The H4+ partnership: joint country support to improve women's and children's health
Progress report 2013
The H4+ partnership comprises six United Nations agencies: UNAIDS, UNFPA, UNICEF, UN Women, WHO and the World Bank.1 These are the lead technical partners for the implementation of the Secretary-General of the United Nations (UNSG) Global Strategy for Women’s and Children’s Health. As the constituency with the most extensive reach in low-income/high burden countries, H4+ agencies have committed to facilitate implementation of the commitments made to the Global Strategy through the provision of equity-based, integrated support for countries’ health plans.
Since September 2008, H4+ agencies have programmed joint support to countries for reproductive, maternal and newborn health. This support focuses on advancing the Millennium Development Goals (MDGs) 4 (Reduce child mortality) and 5 (Improve maternal health), but also touches upon MDG 6 (Combat HIV/AIDS, malaria and other diseases) and MDG 3 (Promote gender equality and empower women), when relevant. It also involves working with national teams to identify gaps, develop action plans and provide coordinated technical support in the implementation of those plans. After the launch of the Global Strategy in 2010, the scope was further expanded to child health and focused on helping countries put their commitments to the Strategy into action.
To ensure that the commitments to the Global Strategy are fulfilled, both in terms of improving health outcomes and also resources, a Commission on Information and Accountability (COIA) for Women’s and Children’s Health was established.
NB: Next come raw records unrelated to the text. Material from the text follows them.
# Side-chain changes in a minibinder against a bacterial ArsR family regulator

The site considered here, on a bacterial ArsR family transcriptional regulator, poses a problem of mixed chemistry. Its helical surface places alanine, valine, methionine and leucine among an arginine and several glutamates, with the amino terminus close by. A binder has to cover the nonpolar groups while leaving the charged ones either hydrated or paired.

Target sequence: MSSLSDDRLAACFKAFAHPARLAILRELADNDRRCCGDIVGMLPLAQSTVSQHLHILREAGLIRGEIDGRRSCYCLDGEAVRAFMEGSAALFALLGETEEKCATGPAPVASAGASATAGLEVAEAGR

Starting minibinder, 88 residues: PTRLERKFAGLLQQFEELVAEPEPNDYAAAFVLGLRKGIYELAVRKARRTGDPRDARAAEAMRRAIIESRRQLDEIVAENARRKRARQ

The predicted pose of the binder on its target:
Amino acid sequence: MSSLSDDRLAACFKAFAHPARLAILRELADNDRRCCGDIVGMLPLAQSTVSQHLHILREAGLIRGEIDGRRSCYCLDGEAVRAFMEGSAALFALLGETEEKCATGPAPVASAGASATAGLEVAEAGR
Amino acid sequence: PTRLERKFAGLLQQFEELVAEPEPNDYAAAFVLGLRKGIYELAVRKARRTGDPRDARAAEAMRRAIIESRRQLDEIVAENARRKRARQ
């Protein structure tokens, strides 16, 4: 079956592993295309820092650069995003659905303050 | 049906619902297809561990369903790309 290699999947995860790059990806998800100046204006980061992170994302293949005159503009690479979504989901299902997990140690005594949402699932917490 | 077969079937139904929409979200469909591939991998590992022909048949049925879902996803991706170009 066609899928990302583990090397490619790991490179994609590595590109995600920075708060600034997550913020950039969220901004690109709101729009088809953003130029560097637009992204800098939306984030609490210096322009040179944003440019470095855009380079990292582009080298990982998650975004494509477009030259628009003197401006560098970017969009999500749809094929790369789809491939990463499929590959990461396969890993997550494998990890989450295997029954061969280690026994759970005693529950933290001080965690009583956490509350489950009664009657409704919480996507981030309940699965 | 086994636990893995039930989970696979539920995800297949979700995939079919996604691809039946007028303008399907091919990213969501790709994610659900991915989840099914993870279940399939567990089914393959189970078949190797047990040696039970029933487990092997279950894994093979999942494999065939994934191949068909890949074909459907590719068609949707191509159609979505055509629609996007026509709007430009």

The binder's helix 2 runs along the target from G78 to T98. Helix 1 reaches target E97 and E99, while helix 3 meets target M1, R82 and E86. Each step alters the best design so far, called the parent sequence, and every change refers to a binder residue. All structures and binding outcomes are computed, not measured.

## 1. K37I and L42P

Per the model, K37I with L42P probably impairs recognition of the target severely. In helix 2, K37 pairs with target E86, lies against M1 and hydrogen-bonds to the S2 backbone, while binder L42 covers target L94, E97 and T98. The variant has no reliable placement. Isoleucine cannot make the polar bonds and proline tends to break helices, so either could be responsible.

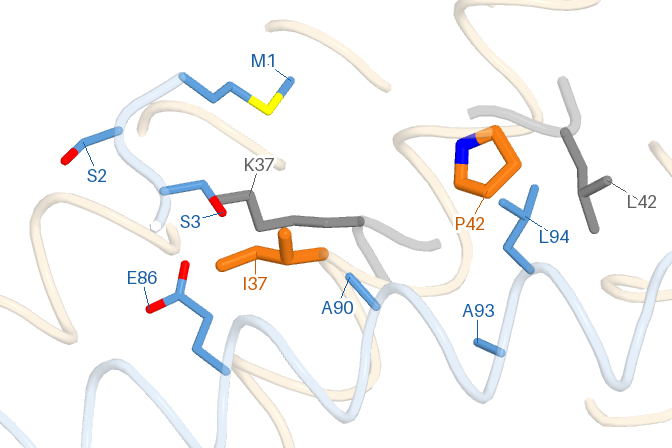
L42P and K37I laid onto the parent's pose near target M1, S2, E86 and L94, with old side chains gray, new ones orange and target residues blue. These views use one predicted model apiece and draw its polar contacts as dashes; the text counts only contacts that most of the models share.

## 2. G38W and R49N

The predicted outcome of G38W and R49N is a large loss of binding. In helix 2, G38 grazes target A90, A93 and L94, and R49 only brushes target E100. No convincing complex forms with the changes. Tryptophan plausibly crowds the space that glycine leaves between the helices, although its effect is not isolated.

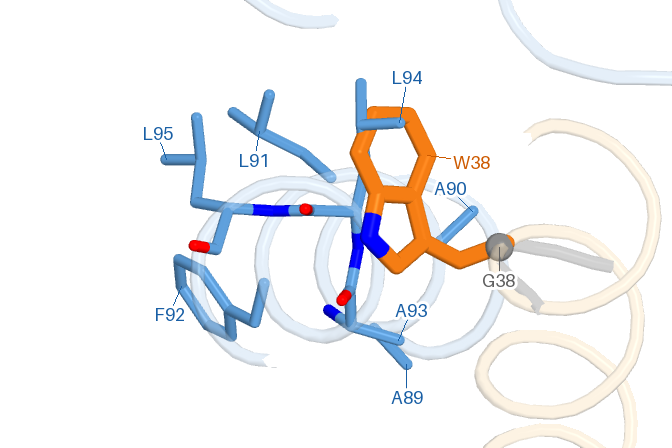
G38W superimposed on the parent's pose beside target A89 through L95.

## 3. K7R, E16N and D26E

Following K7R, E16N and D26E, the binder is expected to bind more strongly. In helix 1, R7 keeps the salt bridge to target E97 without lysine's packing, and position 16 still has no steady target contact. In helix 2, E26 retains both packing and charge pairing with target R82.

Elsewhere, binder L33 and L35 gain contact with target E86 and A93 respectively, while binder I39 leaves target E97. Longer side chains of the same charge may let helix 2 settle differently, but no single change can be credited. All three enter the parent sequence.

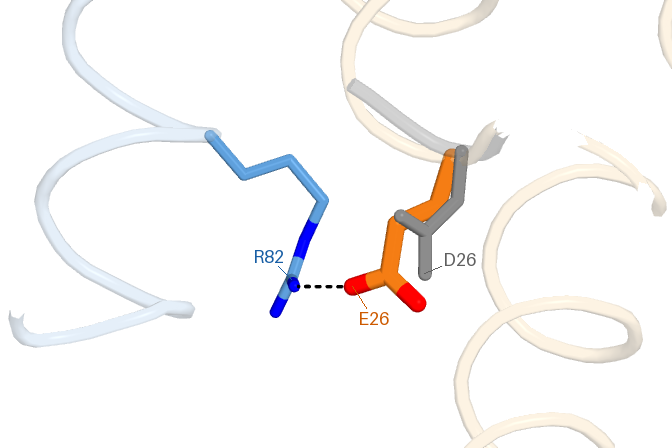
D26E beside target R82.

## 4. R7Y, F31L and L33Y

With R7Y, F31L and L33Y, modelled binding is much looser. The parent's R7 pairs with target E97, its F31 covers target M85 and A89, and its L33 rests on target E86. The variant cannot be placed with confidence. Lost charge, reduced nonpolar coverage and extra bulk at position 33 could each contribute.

This commission recommended a framework for global reporting, oversight and accountability. Through the 10 recommendations presented in its report Keeping promises, measuring results (1), the Commission has proposed a mechanism to track whether donations for women’s and children’s health are made on time, resources are spent wisely and transparently, and desired results are achieved.
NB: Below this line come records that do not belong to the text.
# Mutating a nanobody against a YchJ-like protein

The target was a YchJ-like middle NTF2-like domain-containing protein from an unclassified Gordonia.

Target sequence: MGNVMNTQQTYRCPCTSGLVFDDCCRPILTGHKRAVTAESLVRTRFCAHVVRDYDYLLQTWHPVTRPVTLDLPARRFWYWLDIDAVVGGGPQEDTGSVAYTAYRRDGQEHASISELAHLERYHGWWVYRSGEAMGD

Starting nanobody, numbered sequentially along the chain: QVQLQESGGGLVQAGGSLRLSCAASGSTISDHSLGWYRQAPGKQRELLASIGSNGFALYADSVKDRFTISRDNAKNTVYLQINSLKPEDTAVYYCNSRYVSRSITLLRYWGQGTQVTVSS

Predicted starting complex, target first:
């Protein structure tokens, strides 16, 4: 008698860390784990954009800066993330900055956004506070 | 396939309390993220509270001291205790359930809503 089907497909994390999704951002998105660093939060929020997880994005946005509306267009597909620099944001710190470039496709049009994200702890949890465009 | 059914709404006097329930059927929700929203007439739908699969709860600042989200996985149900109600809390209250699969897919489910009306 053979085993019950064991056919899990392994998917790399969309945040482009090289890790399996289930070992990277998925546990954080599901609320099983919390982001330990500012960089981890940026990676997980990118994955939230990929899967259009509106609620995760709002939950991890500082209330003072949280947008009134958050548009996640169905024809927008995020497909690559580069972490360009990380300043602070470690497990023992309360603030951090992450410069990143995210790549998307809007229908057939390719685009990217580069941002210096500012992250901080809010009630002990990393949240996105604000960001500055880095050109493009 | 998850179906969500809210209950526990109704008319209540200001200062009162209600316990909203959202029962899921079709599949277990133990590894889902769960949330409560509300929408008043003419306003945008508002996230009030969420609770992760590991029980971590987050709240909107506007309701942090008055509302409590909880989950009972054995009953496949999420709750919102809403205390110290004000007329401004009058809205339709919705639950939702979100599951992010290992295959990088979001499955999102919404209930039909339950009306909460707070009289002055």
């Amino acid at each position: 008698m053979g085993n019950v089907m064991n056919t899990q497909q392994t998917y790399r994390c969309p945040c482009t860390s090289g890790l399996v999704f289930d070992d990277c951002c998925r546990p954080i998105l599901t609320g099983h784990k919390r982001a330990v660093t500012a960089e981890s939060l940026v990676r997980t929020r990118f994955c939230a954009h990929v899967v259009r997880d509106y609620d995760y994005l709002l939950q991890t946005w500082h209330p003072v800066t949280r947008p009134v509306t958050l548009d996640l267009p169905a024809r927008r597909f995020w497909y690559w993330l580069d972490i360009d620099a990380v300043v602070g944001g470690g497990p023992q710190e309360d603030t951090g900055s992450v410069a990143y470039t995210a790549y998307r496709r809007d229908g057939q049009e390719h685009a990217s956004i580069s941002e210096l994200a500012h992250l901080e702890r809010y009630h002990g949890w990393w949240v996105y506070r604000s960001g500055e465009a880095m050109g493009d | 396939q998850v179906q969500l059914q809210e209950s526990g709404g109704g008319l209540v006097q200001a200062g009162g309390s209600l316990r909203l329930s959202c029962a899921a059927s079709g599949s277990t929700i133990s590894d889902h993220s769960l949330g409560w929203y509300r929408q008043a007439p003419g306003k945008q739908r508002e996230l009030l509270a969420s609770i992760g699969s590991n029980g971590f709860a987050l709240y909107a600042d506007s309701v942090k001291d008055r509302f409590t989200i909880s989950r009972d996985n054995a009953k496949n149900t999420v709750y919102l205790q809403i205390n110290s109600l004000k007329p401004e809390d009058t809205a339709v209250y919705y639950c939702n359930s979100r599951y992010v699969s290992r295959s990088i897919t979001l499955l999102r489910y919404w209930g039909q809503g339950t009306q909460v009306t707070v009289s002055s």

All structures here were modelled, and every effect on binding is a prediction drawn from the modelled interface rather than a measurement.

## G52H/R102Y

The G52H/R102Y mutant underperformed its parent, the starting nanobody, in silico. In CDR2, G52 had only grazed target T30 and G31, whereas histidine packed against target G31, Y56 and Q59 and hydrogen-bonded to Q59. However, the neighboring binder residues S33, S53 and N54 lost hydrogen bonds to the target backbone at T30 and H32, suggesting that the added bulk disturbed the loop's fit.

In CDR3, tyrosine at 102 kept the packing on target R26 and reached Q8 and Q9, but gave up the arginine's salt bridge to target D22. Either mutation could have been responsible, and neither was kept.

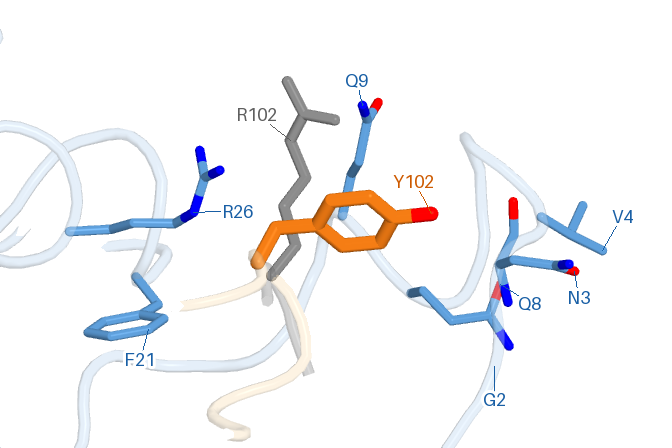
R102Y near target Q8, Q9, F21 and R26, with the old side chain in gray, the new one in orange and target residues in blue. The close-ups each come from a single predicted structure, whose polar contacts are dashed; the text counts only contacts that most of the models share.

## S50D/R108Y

Several other initiatives followed in 2012, including the High Burden Country Initiative, the United Nations Commission on Life- Saving Commodities for Women and Children, Family Planning 2020, and A Promise Renewed (2). These aimed to renew the momentum for reaching the reproductive, maternal, newborn, child and adolescent health (RMNCAH) targets.
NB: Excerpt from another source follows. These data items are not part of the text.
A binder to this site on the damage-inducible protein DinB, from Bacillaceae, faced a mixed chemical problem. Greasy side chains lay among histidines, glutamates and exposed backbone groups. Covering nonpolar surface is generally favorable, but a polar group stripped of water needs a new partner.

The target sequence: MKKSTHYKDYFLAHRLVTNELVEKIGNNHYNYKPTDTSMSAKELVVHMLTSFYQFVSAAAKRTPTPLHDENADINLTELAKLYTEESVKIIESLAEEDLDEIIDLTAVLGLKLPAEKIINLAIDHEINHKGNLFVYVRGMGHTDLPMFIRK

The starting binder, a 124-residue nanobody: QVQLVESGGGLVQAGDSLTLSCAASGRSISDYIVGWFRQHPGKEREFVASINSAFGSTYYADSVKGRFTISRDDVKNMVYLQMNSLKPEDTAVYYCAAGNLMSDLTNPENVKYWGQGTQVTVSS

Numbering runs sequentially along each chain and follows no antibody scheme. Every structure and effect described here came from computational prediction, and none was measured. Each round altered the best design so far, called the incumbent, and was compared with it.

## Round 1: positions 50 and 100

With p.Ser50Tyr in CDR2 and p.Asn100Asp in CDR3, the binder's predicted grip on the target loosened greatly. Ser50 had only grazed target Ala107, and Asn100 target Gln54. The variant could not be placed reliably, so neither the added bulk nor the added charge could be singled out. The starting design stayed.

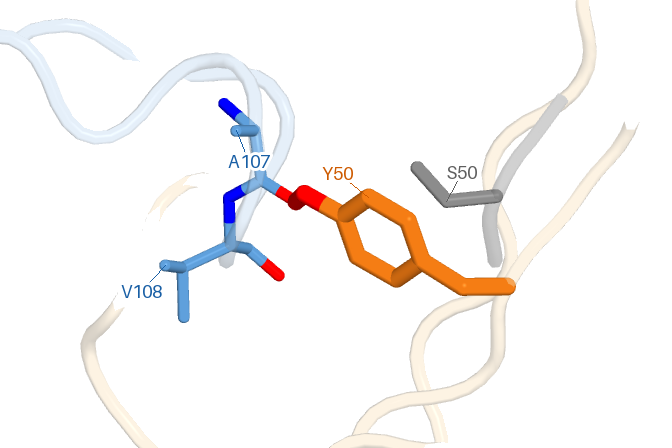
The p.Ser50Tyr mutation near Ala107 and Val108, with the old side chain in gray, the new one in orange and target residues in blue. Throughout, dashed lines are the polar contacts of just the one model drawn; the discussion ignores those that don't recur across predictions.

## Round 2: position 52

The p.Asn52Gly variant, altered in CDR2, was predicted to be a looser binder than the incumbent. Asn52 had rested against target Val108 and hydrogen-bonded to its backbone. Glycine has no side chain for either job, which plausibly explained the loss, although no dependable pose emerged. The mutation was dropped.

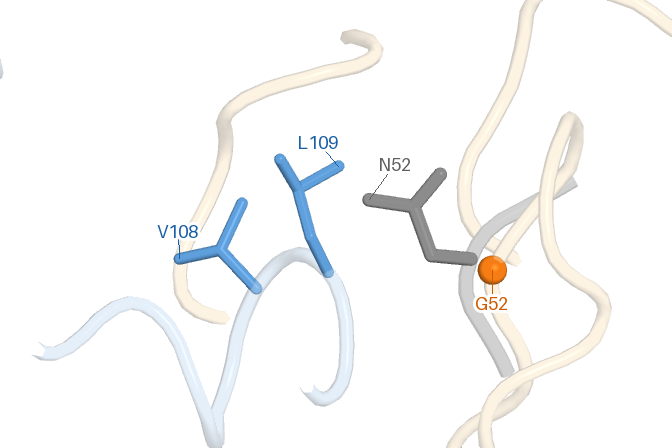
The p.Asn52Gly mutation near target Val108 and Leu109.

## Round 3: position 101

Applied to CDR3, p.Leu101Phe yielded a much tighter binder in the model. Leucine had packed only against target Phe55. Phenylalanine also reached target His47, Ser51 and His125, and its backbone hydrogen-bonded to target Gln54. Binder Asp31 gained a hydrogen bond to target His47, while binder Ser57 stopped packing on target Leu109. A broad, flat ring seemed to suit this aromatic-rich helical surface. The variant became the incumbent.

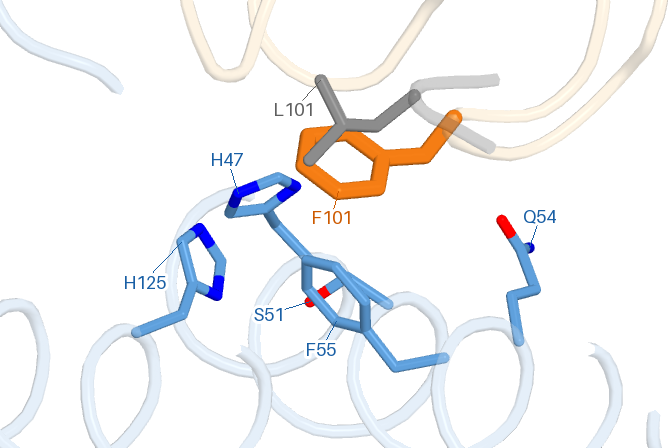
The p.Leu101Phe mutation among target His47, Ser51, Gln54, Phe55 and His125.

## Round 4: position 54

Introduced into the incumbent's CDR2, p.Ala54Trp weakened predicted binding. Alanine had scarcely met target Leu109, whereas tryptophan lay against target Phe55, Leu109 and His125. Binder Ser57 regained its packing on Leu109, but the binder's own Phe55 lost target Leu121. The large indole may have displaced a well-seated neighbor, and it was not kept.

All of these emerging initiatives and platforms have influenced the H4+ 2012–2013 workplan (see page 3). As H4+ is the technical lead assisting countries to implement their commitments to the Global Strategy (also known as Every Woman Every Child), its agencies are involved in these various initiatives at the country level. The activities of these new initiatives are subsumed and integrated into the work of H4+, and the comparative advantage of each is used to advance work that can accelerate progress towards MDGs 3, 4, 5 and 6.